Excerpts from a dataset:
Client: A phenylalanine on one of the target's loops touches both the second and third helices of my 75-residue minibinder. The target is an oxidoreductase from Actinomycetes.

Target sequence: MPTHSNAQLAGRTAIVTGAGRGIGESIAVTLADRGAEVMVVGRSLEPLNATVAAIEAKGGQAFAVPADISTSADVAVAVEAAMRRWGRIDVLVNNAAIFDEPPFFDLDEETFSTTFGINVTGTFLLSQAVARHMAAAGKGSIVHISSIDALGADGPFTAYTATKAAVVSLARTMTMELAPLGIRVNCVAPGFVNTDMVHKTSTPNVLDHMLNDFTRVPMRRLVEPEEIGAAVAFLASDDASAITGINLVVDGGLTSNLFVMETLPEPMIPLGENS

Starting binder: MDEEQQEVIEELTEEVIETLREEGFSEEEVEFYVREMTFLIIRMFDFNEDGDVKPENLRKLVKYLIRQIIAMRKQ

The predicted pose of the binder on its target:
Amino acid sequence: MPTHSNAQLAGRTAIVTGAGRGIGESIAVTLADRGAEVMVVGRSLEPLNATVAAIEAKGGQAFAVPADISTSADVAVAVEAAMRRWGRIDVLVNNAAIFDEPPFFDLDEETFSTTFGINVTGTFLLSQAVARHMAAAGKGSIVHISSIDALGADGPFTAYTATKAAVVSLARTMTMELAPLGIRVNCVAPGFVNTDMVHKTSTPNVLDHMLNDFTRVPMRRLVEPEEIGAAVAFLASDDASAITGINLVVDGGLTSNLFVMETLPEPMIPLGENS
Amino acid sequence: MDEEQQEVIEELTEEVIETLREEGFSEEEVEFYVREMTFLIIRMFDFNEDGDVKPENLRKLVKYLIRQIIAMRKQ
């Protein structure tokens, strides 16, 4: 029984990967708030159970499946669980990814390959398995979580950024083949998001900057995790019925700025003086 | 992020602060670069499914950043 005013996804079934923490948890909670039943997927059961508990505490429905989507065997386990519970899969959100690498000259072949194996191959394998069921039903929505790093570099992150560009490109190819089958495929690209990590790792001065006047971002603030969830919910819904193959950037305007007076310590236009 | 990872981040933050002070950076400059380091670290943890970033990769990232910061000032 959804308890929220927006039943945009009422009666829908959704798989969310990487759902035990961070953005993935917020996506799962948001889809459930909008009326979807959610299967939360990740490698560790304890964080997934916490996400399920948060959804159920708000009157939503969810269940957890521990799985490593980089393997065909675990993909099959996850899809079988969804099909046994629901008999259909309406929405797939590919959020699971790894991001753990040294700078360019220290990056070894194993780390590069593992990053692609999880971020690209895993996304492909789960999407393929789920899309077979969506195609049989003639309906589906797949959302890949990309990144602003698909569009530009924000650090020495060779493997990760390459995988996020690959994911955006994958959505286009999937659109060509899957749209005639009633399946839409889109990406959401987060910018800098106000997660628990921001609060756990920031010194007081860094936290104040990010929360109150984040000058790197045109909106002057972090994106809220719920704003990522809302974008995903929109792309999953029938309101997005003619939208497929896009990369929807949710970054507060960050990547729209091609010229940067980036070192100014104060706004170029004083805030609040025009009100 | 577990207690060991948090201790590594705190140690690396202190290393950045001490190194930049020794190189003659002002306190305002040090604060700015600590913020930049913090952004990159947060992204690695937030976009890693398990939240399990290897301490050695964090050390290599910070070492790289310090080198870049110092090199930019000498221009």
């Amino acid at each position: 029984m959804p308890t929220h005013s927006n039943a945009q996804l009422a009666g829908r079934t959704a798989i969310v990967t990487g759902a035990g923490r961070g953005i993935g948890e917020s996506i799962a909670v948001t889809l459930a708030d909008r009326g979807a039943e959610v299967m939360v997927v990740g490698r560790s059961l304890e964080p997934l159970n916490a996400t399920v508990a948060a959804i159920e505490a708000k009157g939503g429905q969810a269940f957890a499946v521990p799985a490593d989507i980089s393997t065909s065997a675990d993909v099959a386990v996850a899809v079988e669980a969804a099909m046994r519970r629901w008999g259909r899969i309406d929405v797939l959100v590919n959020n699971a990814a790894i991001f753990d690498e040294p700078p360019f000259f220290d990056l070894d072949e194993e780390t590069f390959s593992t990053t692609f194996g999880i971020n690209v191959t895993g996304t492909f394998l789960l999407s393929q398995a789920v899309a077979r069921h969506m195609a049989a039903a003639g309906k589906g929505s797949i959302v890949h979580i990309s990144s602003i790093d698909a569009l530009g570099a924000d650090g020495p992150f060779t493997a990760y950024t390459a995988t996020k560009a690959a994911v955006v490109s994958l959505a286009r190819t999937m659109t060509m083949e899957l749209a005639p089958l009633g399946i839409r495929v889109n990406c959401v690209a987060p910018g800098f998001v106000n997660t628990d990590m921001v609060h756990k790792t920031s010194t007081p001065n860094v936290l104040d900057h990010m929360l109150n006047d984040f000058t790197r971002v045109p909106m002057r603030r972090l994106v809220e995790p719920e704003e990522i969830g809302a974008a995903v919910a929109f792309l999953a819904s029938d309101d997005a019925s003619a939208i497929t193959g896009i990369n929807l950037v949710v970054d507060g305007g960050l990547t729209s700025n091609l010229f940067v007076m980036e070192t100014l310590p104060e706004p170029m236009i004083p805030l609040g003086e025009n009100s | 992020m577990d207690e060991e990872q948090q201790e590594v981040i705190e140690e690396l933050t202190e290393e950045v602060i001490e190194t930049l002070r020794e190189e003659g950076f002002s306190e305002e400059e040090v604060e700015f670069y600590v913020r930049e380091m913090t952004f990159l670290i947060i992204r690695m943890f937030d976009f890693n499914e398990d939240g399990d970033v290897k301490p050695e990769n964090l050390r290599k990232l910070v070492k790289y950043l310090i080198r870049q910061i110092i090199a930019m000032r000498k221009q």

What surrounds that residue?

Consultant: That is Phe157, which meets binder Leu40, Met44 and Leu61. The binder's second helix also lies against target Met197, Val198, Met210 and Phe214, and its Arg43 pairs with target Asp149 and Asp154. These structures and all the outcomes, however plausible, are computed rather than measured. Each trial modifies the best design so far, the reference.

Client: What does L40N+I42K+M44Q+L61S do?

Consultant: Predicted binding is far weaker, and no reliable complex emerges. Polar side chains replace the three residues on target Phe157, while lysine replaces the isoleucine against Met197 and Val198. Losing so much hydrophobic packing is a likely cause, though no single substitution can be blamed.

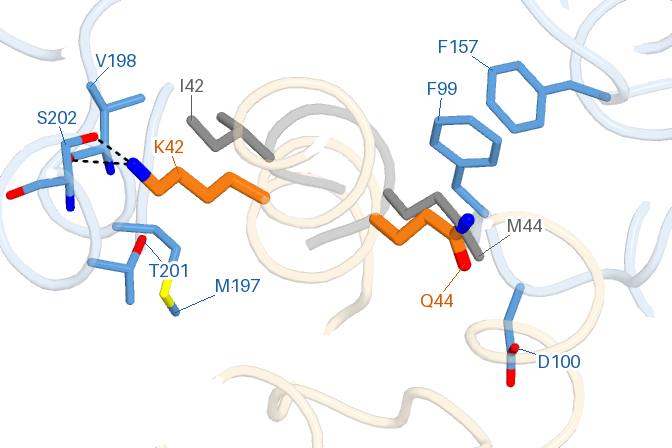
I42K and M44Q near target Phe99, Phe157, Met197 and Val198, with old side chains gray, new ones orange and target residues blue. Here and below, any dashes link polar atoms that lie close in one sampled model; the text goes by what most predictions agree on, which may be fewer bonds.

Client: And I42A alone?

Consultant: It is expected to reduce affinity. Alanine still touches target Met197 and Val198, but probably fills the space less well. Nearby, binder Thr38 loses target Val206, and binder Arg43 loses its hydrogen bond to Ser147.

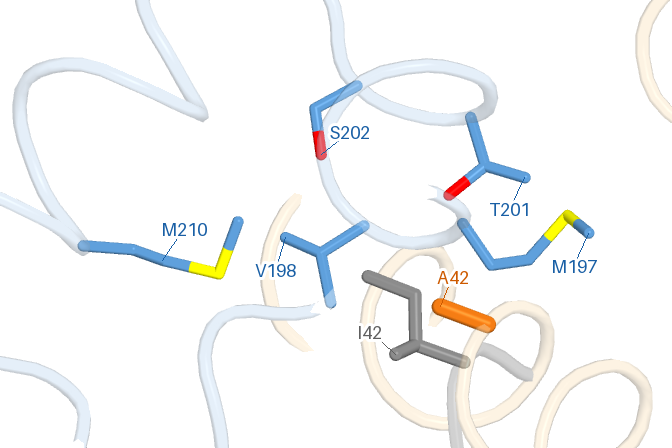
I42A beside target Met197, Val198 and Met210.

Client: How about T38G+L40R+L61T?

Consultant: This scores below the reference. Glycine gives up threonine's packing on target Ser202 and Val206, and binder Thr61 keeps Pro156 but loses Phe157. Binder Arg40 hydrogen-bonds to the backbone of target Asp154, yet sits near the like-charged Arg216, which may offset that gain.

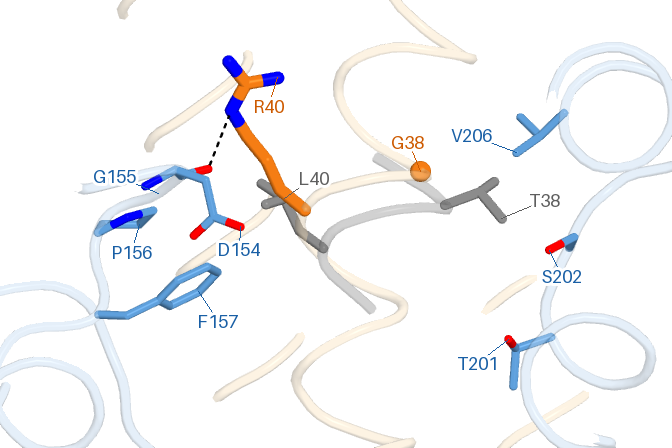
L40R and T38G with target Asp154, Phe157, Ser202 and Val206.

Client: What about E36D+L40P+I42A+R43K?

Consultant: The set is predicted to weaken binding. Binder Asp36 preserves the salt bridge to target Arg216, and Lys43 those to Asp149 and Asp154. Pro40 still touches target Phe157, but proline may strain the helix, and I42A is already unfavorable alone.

Requirement: Restate each record from above word for word, excluding any picture it holds.

Written solution:
Client: A phenylalanine on one of the target's loops touches both the second and third helices of my 75-residue minibinder. The target is an oxidoreductase from Actinomycetes.

Target sequence: MPTHSNAQLAGRTAIVTGAGRGIGESIAVTLADRGAEVMVVGRSLEPLNATVAAIEAKGGQAFAVPADISTSADVAVAVEAAMRRWGRIDVLVNNAAIFDEPPFFDLDEETFSTTFGINVTGTFLLSQAVARHMAAAGKGSIVHISSIDALGADGPFTAYTATKAAVVSLARTMTMELAPLGIRVNCVAPGFVNTDMVHKTSTPNVLDHMLNDFTRVPMRRLVEPEEIGAAVAFLASDDASAITGINLVVDGGLTSNLFVMETLPEPMIPLGENS

Starting binder: MDEEQQEVIEELTEEVIETLREEGFSEEEVEFYVREMTFLIIRMFDFNEDGDVKPENLRKLVKYLIRQIIAMRKQ

The predicted pose of the binder on its target:
Amino acid sequence: MPTHSNAQLAGRTAIVTGAGRGIGESIAVTLADRGAEVMVVGRSLEPLNATVAAIEAKGGQAFAVPADISTSADVAVAVEAAMRRWGRIDVLVNNAAIFDEPPFFDLDEETFSTTFGINVTGTFLLSQAVARHMAAAGKGSIVHISSIDALGADGPFTAYTATKAAVVSLARTMTMELAPLGIRVNCVAPGFVNTDMVHKTSTPNVLDHMLNDFTRVPMRRLVEPEEIGAAVAFLASDDASAITGINLVVDGGLTSNLFVMETLPEPMIPLGENS
Amino acid sequence: MDEEQQEVIEELTEEVIETLREEGFSEEEVEFYVREMTFLIIRMFDFNEDGDVKPENLRKLVKYLIRQIIAMRKQ
């Protein structure tokens, strides 16, 4: 029984990967708030159970499946669980990814390959398995979580950024083949998001900057995790019925700025003086 | 992020602060670069499914950043 005013996804079934923490948890909670039943997927059961508990505490429905989507065997386990519970899969959100690498000259072949194996191959394998069921039903929505790093570099992150560009490109190819089958495929690209990590790792001065006047971002603030969830919910819904193959950037305007007076310590236009 | 990872981040933050002070950076400059380091670290943890970033990769990232910061000032 959804308890929220927006039943945009009422009666829908959704798989969310990487759902035990961070953005993935917020996506799962948001889809459930909008009326979807959610299967939360990740490698560790304890964080997934916490996400399920948060959804159920708000009157939503969810269940957890521990799985490593980089393997065909675990993909099959996850899809079988969804099909046994629901008999259909309406929405797939590919959020699971790894991001753990040294700078360019220290990056070894194993780390590069593992990053692609999880971020690209895993996304492909789960999407393929789920899309077979969506195609049989003639309906589906797949959302890949990309990144602003698909569009530009924000650090020495060779493997990760390459995988996020690959994911955006994958959505286009999937659109060509899957749209005639009633399946839409889109990406959401987060910018800098106000997660628990921001609060756990920031010194007081860094936290104040990010929360109150984040000058790197045109909106002057972090994106809220719920704003990522809302974008995903929109792309999953029938309101997005003619939208497929896009990369929807949710970054507060960050990547729209091609010229940067980036070192100014104060706004170029004083805030609040025009009100 | 577990207690060991948090201790590594705190140690690396202190290393950045001490190194930049020794190189003659002002306190305002040090604060700015600590913020930049913090952004990159947060992204690695937030976009890693398990939240399990290897301490050695964090050390290599910070070492790289310090080198870049110092090199930019000498221009």
């Amino acid at each position: 029984m959804p308890t929220h005013s927006n039943a945009q996804l009422a009666g829908r079934t959704a798989i969310v990967t990487g759902a035990g923490r961070g953005i993935g948890e917020s996506i799962a909670v948001t889809l459930a708030d909008r009326g979807a039943e959610v299967m939360v997927v990740g490698r560790s059961l304890e964080p997934l159970n916490a996400t399920v508990a948060a959804i159920e505490a708000k009157g939503g429905q969810a269940f957890a499946v521990p799985a490593d989507i980089s393997t065909s065997a675990d993909v099959a386990v996850a899809v079988e669980a969804a099909m046994r519970r629901w008999g259909r899969i309406d929405v797939l959100v590919n959020n699971a990814a790894i991001f753990d690498e040294p700078p360019f000259f220290d990056l070894d072949e194993e780390t590069f390959s593992t990053t692609f194996g999880i971020n690209v191959t895993g996304t492909f394998l789960l999407s393929q398995a789920v899309a077979r069921h969506m195609a049989a039903a003639g309906k589906g929505s797949i959302v890949h979580i990309s990144s602003i790093d698909a569009l530009g570099a924000d650090g020495p992150f060779t493997a990760y950024t390459a995988t996020k560009a690959a994911v955006v490109s994958l959505a286009r190819t999937m659109t060509m083949e899957l749209a005639p089958l009633g399946i839409r495929v889109n990406c959401v690209a987060p910018g800098f998001v106000n997660t628990d990590m921001v609060h756990k790792t920031s010194t007081p001065n860094v936290l104040d900057h990010m929360l109150n006047d984040f000058t790197r971002v045109p909106m002057r603030r972090l994106v809220e995790p719920e704003e990522i969830g809302a974008a995903v919910a929109f792309l999953a819904s029938d309101d997005a019925s003619a939208i497929t193959g896009i990369n929807l950037v949710v970054d507060g305007g960050l990547t729209s700025n091609l010229f940067v007076m980036e070192t100014l310590p104060e706004p170029m236009i004083p805030l609040g003086e025009n009100s | 992020m577990d207690e060991e990872q948090q201790e590594v981040i705190e140690e690396l933050t202190e290393e950045v602060i001490e190194t930049l002070r020794e190189e003659g950076f002002s306190e305002e400059e040090v604060e700015f670069y600590v913020r930049e380091m913090t952004f990159l670290i947060i992204r690695m943890f937030d976009f890693n499914e398990d939240g399990d970033v290897k301490p050695e990769n964090l050390r290599k990232l910070v070492k790289y950043l310090i080198r870049q910061i110092i090199a930019m000032r000498k221009q």

What surrounds that residue?

Consultant: That is Phe157, which meets binder Leu40, Met44 and Leu61. The binder's second helix also lies against target Met197, Val198, Met210 and Phe214, and its Arg43 pairs with target Asp149 and Asp154. These structures and all the outcomes, however plausible, are computed rather than measured. Each trial modifies the best design so far, the reference.

Client: What does L40N+I42K+M44Q+L61S do?

Consultant: Predicted binding is far weaker, and no reliable complex emerges. Polar side chains replace the three residues on target Phe157, while lysine replaces the isoleucine against Met197 and Val198. Losing so much hydrophobic packing is a likely cause, though no single substitution can be blamed.

I42K and M44Q near target Phe99, Phe157, Met197 and Val198, with old side chains gray, new ones orange and target residues blue. Here and below, any dashes link polar atoms that lie close in one sampled model; the text goes by what most predictions agree on, which may be fewer bonds.

Client: And I42A alone?

Consultant: It is expected to reduce affinity. Alanine still touches target Met197 and Val198, but probably fills the space less well. Nearby, binder Thr38 loses target Val206, and binder Arg43 loses its hydrogen bond to Ser147.

I42A beside target Met197, Val198 and Met210.

Client: How about T38G+L40R+L61T?

Consultant: This scores below the reference. Glycine gives up threonine's packing on target Ser202 and Val206, and binder Thr61 keeps Pro156 but loses Phe157. Binder Arg40 hydrogen-bonds to the backbone of target Asp154, yet sits near the like-charged Arg216, which may offset that gain.

L40R and T38G with target Asp154, Phe157, Ser202 and Val206.

Client: What about E36D+L40P+I42A+R43K?

Consultant: The set is predicted to weaken binding. Binder Asp36 preserves the salt bridge to target Arg216, and Lys43 those to Asp149 and Asp154. Pro40 still touches target Phe157, but proline may strain the helix, and I42A is already unfavorable alone.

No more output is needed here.